笨花村的生活是從黃昏開始的:西貝家封閉式的晚餐、騾子在打滾,夾雜著獵兔和女人的叫罵;向家的雞蛋換蔥;“走動兒”穿過村莊去和另一個女人的幽會……笨花村的黃昏像一臺戲,如一個小社會,是一幅氣韻生動的生活圖景,浮動著渾厚的鄉土氣息。這些生計年復一年、日復一日,亙古不變。小村莊始終不慌不忙地迎送一個又一個日出日落,這是作家所注視的生活維面,也是她心向往之的日子,她試圖在這些慵懶的細節中發現某種真諦,開啟對我們民族古老道德秩序的揭秘與探源。
然而歷史不會因為平淡而停滯,《笨花》所敘述的恬靜、穩定的歷史圖景正在處于碎裂的階段。笨花村賣豆腐腦的向喜質樸得如同一株莊稼,在歷史的推動下,出門當兵,經歷了幾場戰事后雖位居中將,功名顯赫,但仍逃脫不了現代歷史進程人事對內心道德的違背;兒時的向文成離開笨花,付出了一個眼睛的代價,他寧愿讓外面世界的印象永遠像他心目中那樣永遠明澈,而他失明糊涂時的念叨卻講出了現代與傳統的對立:外來的基督教并沒有拯救到羸弱的西貝梅閣;本分的向桂也在日本人的欺騙下破產……抗戰勝利,歷史在笨花村結束,笨花村又回歸到它原先的秩序,向家還是吃著已經習慣的綠豆粥,雞蛋換蔥的生意又興盛起來……月色中的笨花重新回歸畫般寧靜。

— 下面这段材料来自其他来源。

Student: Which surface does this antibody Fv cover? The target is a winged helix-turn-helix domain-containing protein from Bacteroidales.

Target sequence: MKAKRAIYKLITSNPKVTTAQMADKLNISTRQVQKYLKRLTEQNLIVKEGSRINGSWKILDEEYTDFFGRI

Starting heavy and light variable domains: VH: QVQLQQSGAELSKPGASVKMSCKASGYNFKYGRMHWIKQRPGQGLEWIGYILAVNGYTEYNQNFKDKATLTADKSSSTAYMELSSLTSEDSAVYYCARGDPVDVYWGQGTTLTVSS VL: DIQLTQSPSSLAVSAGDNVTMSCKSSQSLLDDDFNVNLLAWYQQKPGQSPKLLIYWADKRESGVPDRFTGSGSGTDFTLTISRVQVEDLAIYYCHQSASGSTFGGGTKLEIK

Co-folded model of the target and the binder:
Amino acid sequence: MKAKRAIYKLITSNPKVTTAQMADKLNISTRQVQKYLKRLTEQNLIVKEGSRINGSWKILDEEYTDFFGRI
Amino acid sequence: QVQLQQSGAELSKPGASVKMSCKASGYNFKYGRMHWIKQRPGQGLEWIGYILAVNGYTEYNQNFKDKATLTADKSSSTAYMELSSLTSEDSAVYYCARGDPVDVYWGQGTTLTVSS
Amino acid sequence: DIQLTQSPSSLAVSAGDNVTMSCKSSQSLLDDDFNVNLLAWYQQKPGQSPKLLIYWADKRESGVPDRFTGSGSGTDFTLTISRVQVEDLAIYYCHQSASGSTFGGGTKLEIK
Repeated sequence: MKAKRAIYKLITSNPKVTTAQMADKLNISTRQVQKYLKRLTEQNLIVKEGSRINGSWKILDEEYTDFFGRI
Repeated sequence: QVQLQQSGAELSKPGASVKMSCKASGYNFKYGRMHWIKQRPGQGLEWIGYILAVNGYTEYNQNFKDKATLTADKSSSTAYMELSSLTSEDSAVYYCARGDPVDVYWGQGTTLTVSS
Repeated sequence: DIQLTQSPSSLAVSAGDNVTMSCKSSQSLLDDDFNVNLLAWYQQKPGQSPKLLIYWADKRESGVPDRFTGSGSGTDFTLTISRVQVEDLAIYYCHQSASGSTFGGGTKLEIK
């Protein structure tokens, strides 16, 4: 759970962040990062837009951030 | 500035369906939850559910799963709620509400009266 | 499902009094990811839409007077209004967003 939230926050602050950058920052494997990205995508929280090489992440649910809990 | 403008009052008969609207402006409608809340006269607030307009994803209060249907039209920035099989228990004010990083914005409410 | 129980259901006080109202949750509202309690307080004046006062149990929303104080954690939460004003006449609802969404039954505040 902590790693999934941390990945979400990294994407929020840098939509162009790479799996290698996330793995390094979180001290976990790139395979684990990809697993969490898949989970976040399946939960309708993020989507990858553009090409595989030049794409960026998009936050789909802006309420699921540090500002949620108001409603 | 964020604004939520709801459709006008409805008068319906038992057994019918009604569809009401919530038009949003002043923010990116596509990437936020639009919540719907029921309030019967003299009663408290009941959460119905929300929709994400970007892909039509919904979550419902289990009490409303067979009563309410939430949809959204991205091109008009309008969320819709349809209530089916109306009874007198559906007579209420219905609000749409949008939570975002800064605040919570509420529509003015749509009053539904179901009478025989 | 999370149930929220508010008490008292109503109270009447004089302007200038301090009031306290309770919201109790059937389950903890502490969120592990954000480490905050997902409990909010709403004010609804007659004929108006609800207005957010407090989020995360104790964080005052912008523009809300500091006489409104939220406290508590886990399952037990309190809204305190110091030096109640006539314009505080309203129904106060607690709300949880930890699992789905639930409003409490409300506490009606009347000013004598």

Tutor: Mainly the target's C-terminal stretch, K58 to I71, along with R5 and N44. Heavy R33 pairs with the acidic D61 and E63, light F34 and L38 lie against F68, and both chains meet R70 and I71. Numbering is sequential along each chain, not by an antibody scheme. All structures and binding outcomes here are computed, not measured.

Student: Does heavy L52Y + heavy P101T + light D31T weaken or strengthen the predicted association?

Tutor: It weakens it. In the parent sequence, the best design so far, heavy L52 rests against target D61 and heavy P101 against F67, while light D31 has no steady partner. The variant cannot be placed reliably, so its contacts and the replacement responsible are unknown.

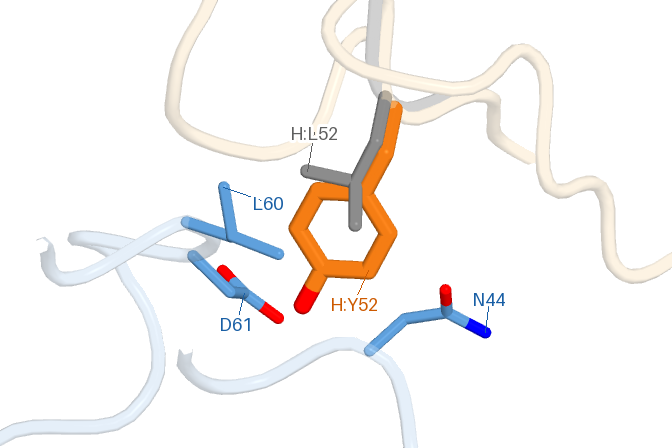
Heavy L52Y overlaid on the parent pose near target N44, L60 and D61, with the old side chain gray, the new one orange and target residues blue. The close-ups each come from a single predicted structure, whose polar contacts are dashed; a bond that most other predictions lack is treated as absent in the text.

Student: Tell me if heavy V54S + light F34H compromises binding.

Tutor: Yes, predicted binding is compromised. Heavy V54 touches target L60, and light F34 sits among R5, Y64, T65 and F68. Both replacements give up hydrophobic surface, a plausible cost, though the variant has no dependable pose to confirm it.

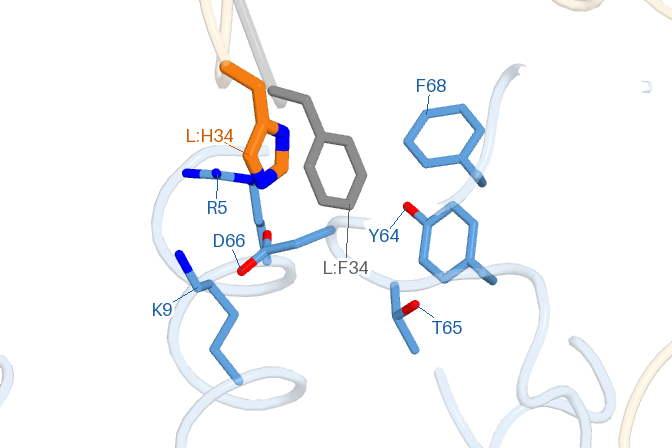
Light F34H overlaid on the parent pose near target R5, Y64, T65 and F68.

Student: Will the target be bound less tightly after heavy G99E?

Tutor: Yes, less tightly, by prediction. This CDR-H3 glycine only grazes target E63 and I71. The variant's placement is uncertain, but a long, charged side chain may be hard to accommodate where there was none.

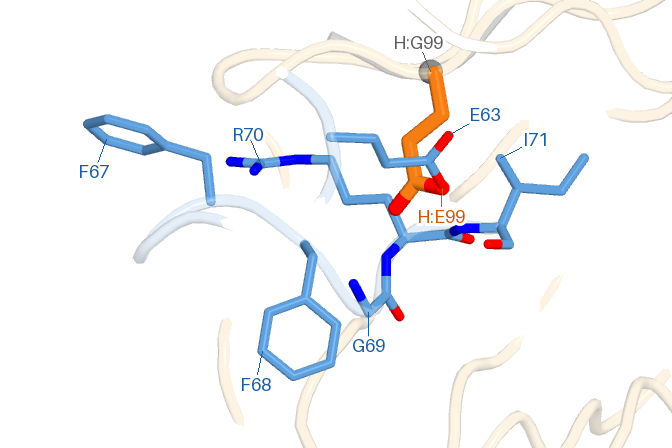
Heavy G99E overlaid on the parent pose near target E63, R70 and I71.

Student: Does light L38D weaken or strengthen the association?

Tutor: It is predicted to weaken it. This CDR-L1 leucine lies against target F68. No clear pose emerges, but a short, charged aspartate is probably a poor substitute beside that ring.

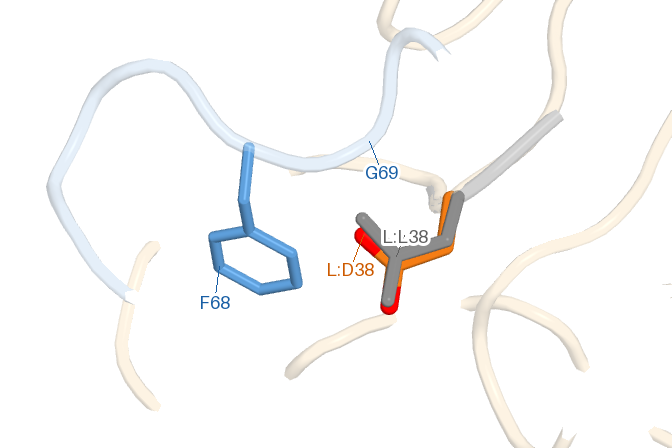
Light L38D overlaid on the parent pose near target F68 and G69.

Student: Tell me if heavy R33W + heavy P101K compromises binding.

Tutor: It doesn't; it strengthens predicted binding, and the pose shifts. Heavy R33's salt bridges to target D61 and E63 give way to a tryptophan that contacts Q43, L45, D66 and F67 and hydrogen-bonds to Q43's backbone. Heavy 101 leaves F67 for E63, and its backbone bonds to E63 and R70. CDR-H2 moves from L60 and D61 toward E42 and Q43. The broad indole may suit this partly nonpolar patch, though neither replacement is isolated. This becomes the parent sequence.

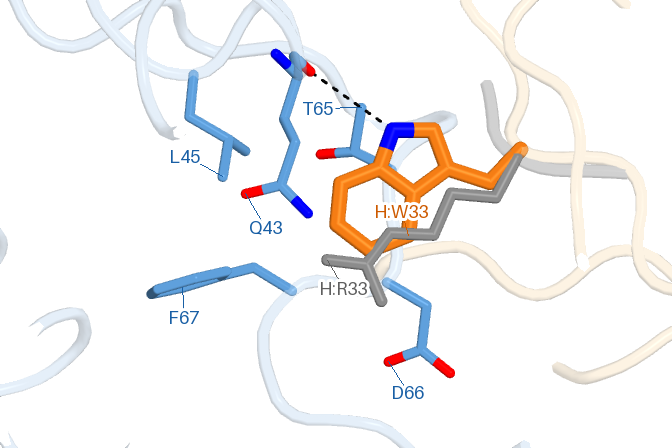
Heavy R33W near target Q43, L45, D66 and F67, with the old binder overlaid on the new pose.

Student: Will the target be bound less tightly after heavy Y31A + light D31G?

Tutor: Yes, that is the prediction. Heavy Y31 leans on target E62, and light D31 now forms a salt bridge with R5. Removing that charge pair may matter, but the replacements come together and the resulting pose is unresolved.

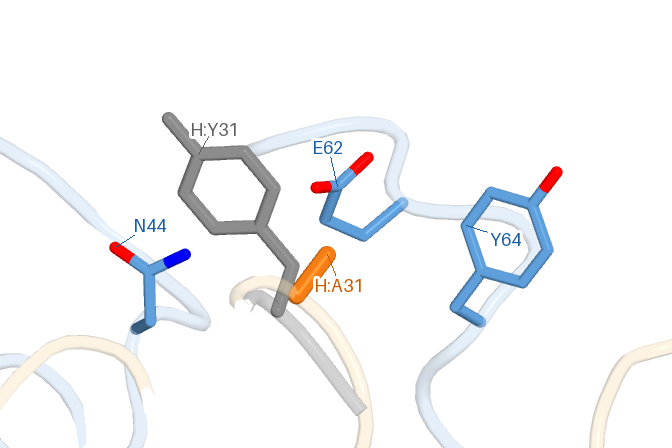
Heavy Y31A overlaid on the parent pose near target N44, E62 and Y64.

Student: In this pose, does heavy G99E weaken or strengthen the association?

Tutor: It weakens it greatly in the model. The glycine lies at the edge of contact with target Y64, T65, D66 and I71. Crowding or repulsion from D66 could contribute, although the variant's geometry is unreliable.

鏟除和埋葬古老的傳統曾經是20世紀文學的一個主題,依附于農耕文化的傳統鄉村,腐爛的氣息令人喘不過氣,沉悶的如死水般束縛著歷史車輪前進的步伐,急切期盼一場疾風驟雨式的革命帶來新生的力量,并從此走向鄉村的現代化進程。然而《笨花》的種種情節卻表明傳統有其本身所維持的文化與道德,它也是中國現代進程中的一種促進因素,那是人們內心永葆的東西,無論社會發展到什么時候,它都是恒定的。正如鐵凝自己所言:像笨花村這樣的村莊沒有在亂世中分崩瓦解,依賴的正是那些不被人們注意卻主宰了人們日常生活的傳統價值觀。
二、現代知識與傳統文化的交鋒
現代與傳統就像新與舊,并不是一個線性的概念,而是交叉纏繞,本土文化的特制從未在我們身上離開過。新世紀以來,隨著中國綜合地位在世界的日益提升,作家們紛紛通過各種方式,以平靜和理性的姿態來重新觀照本土文化,同時對異質文化也表現出謹慎和矜持。在《笨花》中,作家通過對一家三代不同文化接受者的塑造,關注著現代知識和傳統文化在現代歷史與日常生活中的存在與影響。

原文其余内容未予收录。